Dataset entries
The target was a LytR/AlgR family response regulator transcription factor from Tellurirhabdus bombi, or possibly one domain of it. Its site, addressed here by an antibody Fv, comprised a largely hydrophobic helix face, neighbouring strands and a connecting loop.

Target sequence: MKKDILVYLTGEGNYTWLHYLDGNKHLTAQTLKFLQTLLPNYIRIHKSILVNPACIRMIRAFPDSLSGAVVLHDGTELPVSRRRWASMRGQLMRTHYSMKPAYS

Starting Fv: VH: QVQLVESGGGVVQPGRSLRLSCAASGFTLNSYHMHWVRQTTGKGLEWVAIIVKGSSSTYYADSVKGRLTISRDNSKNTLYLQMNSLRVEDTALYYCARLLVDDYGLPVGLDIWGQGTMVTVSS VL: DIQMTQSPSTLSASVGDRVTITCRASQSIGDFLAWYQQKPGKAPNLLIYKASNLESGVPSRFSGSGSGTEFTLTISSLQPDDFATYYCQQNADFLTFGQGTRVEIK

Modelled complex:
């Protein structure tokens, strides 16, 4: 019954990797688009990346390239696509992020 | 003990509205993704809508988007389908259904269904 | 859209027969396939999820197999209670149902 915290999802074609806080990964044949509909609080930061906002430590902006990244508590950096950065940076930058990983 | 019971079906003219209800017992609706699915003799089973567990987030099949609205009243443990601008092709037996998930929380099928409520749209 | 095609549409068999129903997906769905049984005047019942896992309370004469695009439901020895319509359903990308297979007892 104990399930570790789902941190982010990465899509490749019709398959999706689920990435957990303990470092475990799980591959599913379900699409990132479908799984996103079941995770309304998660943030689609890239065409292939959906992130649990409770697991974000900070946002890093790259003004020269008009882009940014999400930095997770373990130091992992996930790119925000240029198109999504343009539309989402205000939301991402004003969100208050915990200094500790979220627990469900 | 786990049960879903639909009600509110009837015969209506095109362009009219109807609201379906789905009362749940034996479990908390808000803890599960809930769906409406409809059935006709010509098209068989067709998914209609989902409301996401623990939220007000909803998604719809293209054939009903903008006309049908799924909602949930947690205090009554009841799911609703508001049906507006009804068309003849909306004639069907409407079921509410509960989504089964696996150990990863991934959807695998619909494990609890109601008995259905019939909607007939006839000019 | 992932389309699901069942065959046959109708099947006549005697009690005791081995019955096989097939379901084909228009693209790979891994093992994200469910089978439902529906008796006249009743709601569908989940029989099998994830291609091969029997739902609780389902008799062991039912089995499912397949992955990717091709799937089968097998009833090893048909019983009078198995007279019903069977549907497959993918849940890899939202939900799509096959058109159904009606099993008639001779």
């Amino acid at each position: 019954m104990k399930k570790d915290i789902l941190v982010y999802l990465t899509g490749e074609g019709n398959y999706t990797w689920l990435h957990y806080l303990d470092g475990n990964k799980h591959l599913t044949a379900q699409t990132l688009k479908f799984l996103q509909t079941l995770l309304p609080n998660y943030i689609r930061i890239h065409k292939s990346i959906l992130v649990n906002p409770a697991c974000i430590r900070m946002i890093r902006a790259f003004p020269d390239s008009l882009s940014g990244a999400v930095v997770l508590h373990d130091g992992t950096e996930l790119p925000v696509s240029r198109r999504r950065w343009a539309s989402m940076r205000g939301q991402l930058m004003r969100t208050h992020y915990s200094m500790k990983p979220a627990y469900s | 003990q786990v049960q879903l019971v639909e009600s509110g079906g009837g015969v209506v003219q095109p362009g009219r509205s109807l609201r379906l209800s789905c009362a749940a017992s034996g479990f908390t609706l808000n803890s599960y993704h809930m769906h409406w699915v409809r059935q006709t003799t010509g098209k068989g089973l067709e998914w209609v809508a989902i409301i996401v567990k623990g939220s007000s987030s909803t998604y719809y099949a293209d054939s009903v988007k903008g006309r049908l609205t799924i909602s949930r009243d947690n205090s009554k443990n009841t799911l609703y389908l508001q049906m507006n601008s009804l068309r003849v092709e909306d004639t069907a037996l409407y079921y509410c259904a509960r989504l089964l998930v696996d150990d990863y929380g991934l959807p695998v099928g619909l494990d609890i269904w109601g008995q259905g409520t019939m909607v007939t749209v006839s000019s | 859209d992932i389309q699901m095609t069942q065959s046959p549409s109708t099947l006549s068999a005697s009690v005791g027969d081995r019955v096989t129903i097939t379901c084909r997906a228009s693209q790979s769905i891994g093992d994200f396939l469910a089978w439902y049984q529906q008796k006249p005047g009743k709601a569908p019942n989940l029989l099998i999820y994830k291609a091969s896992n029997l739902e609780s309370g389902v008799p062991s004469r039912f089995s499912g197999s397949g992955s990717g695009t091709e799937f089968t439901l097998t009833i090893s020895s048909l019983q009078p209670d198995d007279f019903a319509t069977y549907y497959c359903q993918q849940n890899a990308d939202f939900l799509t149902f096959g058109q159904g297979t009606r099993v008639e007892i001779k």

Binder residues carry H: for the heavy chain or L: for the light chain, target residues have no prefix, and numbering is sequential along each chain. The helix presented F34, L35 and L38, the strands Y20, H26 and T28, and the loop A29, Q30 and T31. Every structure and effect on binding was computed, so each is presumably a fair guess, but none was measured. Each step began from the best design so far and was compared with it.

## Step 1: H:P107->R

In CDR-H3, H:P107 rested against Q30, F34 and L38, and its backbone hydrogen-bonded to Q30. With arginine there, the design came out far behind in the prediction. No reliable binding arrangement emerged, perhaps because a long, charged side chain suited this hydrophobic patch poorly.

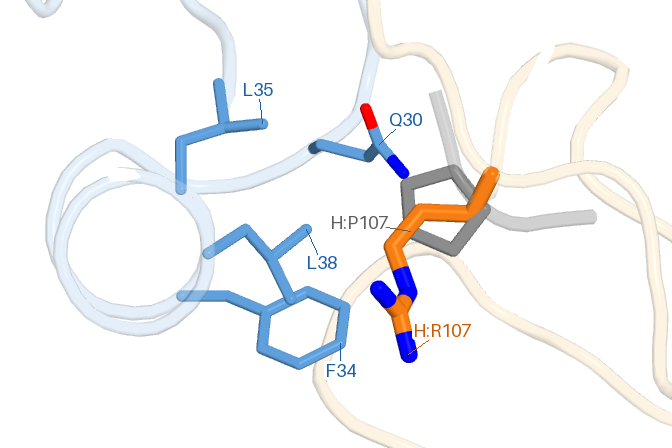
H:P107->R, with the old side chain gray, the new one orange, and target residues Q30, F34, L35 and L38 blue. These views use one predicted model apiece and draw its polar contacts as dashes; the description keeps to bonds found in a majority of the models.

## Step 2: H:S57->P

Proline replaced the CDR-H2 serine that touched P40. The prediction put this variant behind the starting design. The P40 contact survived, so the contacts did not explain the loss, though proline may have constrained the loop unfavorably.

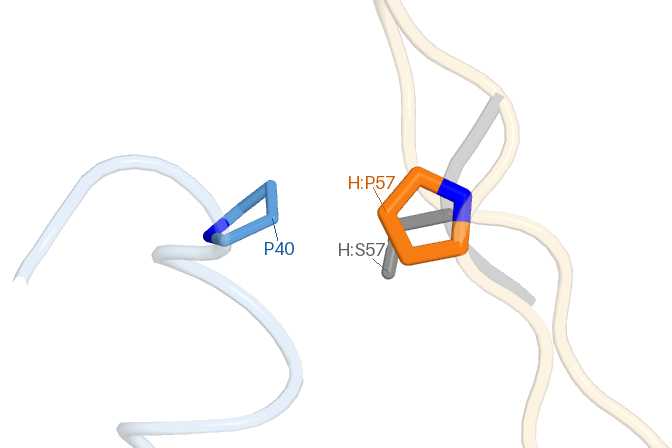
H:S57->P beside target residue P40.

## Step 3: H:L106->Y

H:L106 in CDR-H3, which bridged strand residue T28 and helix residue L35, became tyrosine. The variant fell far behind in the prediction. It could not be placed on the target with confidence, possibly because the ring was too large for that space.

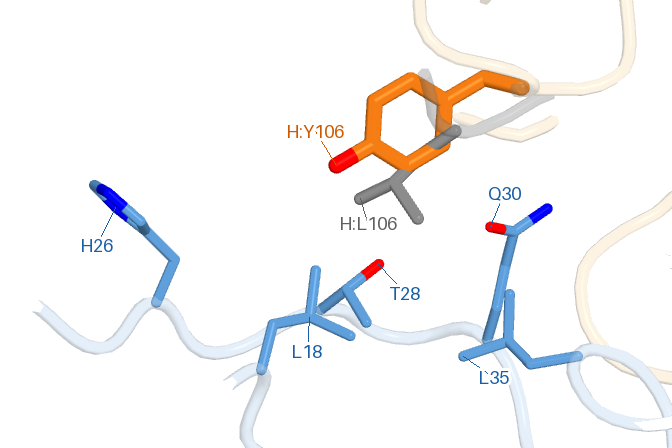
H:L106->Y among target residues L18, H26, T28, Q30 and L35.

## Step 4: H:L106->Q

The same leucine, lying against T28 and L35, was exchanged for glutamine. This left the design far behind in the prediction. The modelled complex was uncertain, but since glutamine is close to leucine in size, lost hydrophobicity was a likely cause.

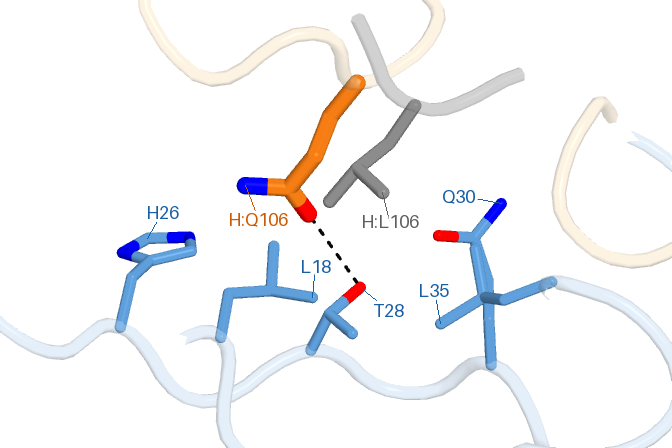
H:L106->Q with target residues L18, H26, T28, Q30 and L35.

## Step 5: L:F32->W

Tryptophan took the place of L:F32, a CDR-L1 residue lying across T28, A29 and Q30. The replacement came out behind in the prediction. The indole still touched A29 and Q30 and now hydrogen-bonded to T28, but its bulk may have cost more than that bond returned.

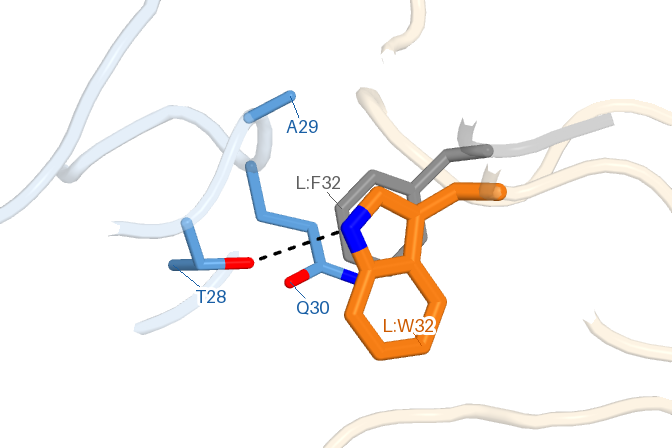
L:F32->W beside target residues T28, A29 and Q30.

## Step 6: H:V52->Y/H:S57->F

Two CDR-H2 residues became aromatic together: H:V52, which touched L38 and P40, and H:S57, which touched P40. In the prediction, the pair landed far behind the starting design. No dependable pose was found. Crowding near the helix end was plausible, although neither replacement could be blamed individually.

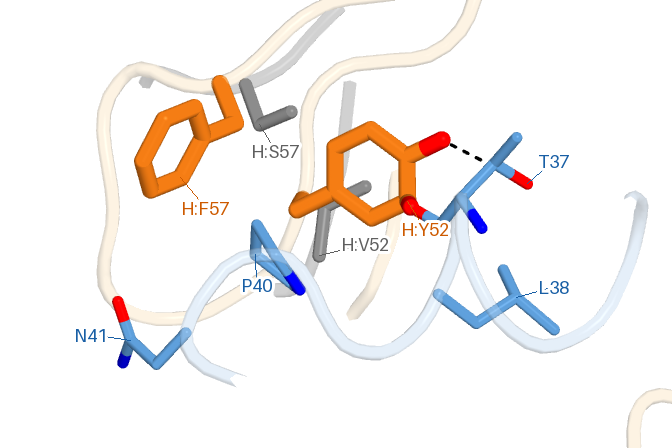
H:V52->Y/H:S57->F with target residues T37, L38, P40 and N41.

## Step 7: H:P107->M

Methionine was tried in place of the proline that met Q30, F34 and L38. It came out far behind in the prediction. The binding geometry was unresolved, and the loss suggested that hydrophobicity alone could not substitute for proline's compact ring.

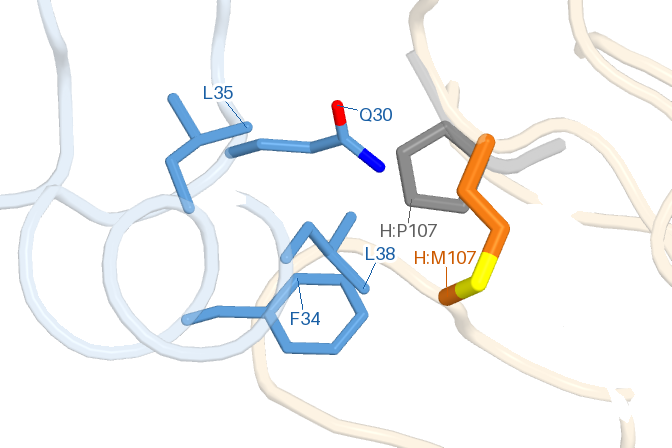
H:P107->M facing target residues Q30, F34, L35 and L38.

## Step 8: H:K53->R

WHAT THE TASK ASKS: None of the pictures should appear; the rest of the entries must be reproduced exactly.

TASK RESPONSE:
The target was a LytR/AlgR family response regulator transcription factor from Tellurirhabdus bombi, or possibly one domain of it. Its site, addressed here by an antibody Fv, comprised a largely hydrophobic helix face, neighbouring strands and a connecting loop.

Target sequence: MKKDILVYLTGEGNYTWLHYLDGNKHLTAQTLKFLQTLLPNYIRIHKSILVNPACIRMIRAFPDSLSGAVVLHDGTELPVSRRRWASMRGQLMRTHYSMKPAYS

Starting Fv: VH: QVQLVESGGGVVQPGRSLRLSCAASGFTLNSYHMHWVRQTTGKGLEWVAIIVKGSSSTYYADSVKGRLTISRDNSKNTLYLQMNSLRVEDTALYYCARLLVDDYGLPVGLDIWGQGTMVTVSS VL: DIQMTQSPSTLSASVGDRVTITCRASQSIGDFLAWYQQKPGKAPNLLIYKASNLESGVPSRFSGSGSGTEFTLTISSLQPDDFATYYCQQNADFLTFGQGTRVEIK

Modelled complex:
């Protein structure tokens, strides 16, 4: 019954990797688009990346390239696509992020 | 003990509205993704809508988007389908259904269904 | 859209027969396939999820197999209670149902 915290999802074609806080990964044949509909609080930061906002430590902006990244508590950096950065940076930058990983 | 019971079906003219209800017992609706699915003799089973567990987030099949609205009243443990601008092709037996998930929380099928409520749209 | 095609549409068999129903997906769905049984005047019942896992309370004469695009439901020895319509359903990308297979007892 104990399930570790789902941190982010990465899509490749019709398959999706689920990435957990303990470092475990799980591959599913379900699409990132479908799984996103079941995770309304998660943030689609890239065409292939959906992130649990409770697991974000900070946002890093790259003004020269008009882009940014999400930095997770373990130091992992996930790119925000240029198109999504343009539309989402205000939301991402004003969100208050915990200094500790979220627990469900 | 786990049960879903639909009600509110009837015969209506095109362009009219109807609201379906789905009362749940034996479990908390808000803890599960809930769906409406409809059935006709010509098209068989067709998914209609989902409301996401623990939220007000909803998604719809293209054939009903903008006309049908799924909602949930947690205090009554009841799911609703508001049906507006009804068309003849909306004639069907409407079921509410509960989504089964696996150990990863991934959807695998619909494990609890109601008995259905019939909607007939006839000019 | 992932389309699901069942065959046959109708099947006549005697009690005791081995019955096989097939379901084909228009693209790979891994093992994200469910089978439902529906008796006249009743709601569908989940029989099998994830291609091969029997739902609780389902008799062991039912089995499912397949992955990717091709799937089968097998009833090893048909019983009078198995007279019903069977549907497959993918849940890899939202939900799509096959058109159904009606099993008639001779």
């Amino acid at each position: 019954m104990k399930k570790d915290i789902l941190v982010y999802l990465t899509g490749e074609g019709n398959y999706t990797w689920l990435h957990y806080l303990d470092g475990n990964k799980h591959l599913t044949a379900q699409t990132l688009k479908f799984l996103q509909t079941l995770l309304p609080n998660y943030i689609r930061i890239h065409k292939s990346i959906l992130v649990n906002p409770a697991c974000i430590r900070m946002i890093r902006a790259f003004p020269d390239s008009l882009s940014g990244a999400v930095v997770l508590h373990d130091g992992t950096e996930l790119p925000v696509s240029r198109r999504r950065w343009a539309s989402m940076r205000g939301q991402l930058m004003r969100t208050h992020y915990s200094m500790k990983p979220a627990y469900s | 003990q786990v049960q879903l019971v639909e009600s509110g079906g009837g015969v209506v003219q095109p362009g009219r509205s109807l609201r379906l209800s789905c009362a749940a017992s034996g479990f908390t609706l808000n803890s599960y993704h809930m769906h409406w699915v409809r059935q006709t003799t010509g098209k068989g089973l067709e998914w209609v809508a989902i409301i996401v567990k623990g939220s007000s987030s909803t998604y719809y099949a293209d054939s009903v988007k903008g006309r049908l609205t799924i909602s949930r009243d947690n205090s009554k443990n009841t799911l609703y389908l508001q049906m507006n601008s009804l068309r003849v092709e909306d004639t069907a037996l409407y079921y509410c259904a509960r989504l089964l998930v696996d150990d990863y929380g991934l959807p695998v099928g619909l494990d609890i269904w109601g008995q259905g409520t019939m909607v007939t749209v006839s000019s | 859209d992932i389309q699901m095609t069942q065959s046959p549409s109708t099947l006549s068999a005697s009690v005791g027969d081995r019955v096989t129903i097939t379901c084909r997906a228009s693209q790979s769905i891994g093992d994200f396939l469910a089978w439902y049984q529906q008796k006249p005047g009743k709601a569908p019942n989940l029989l099998i999820y994830k291609a091969s896992n029997l739902e609780s309370g389902v008799p062991s004469r039912f089995s499912g197999s397949g992955s990717g695009t091709e799937f089968t439901l097998t009833i090893s020895s048909l019983q009078p209670d198995d007279f019903a319509t069977y549907y497959c359903q993918q849940n890899a990308d939202f939900l799509t149902f096959g058109q159904g297979t009606r099993v008639e007892i001779k």

Binder residues carry H: for the heavy chain or L: for the light chain, target residues have no prefix, and numbering is sequential along each chain. The helix presented F34, L35 and L38, the strands Y20, H26 and T28, and the loop A29, Q30 and T31. Every structure and effect on binding was computed, so each is presumably a fair guess, but none was measured. Each step began from the best design so far and was compared with it.

## Step 1: H:P107->R

In CDR-H3, H:P107 rested against Q30, F34 and L38, and its backbone hydrogen-bonded to Q30. With arginine there, the design came out far behind in the prediction. No reliable binding arrangement emerged, perhaps because a long, charged side chain suited this hydrophobic patch poorly.

H:P107->R, with the old side chain gray, the new one orange, and target residues Q30, F34, L35 and L38 blue. These views use one predicted model apiece and draw its polar contacts as dashes; the description keeps to bonds found in a majority of the models.

## Step 2: H:S57->P

Proline replaced the CDR-H2 serine that touched P40. The prediction put this variant behind the starting design. The P40 contact survived, so the contacts did not explain the loss, though proline may have constrained the loop unfavorably.

H:S57->P beside target residue P40.

## Step 3: H:L106->Y

H:L106 in CDR-H3, which bridged strand residue T28 and helix residue L35, became tyrosine. The variant fell far behind in the prediction. It could not be placed on the target with confidence, possibly because the ring was too large for that space.

H:L106->Y among target residues L18, H26, T28, Q30 and L35.

## Step 4: H:L106->Q

The same leucine, lying against T28 and L35, was exchanged for glutamine. This left the design far behind in the prediction. The modelled complex was uncertain, but since glutamine is close to leucine in size, lost hydrophobicity was a likely cause.

H:L106->Q with target residues L18, H26, T28, Q30 and L35.

## Step 5: L:F32->W

Tryptophan took the place of L:F32, a CDR-L1 residue lying across T28, A29 and Q30. The replacement came out behind in the prediction. The indole still touched A29 and Q30 and now hydrogen-bonded to T28, but its bulk may have cost more than that bond returned.

L:F32->W beside target residues T28, A29 and Q30.

## Step 6: H:V52->Y/H:S57->F

Two CDR-H2 residues became aromatic together: H:V52, which touched L38 and P40, and H:S57, which touched P40. In the prediction, the pair landed far behind the starting design. No dependable pose was found. Crowding near the helix end was plausible, although neither replacement could be blamed individually.

H:V52->Y/H:S57->F with target residues T37, L38, P40 and N41.

## Step 7: H:P107->M

Methionine was tried in place of the proline that met Q30, F34 and L38. It came out far behind in the prediction. The binding geometry was unresolved, and the loss suggested that hydrophobicity alone could not substitute for proline's compact ring.

H:P107->M facing target residues Q30, F34, L35 and L38.

## Step 8: H:K53->R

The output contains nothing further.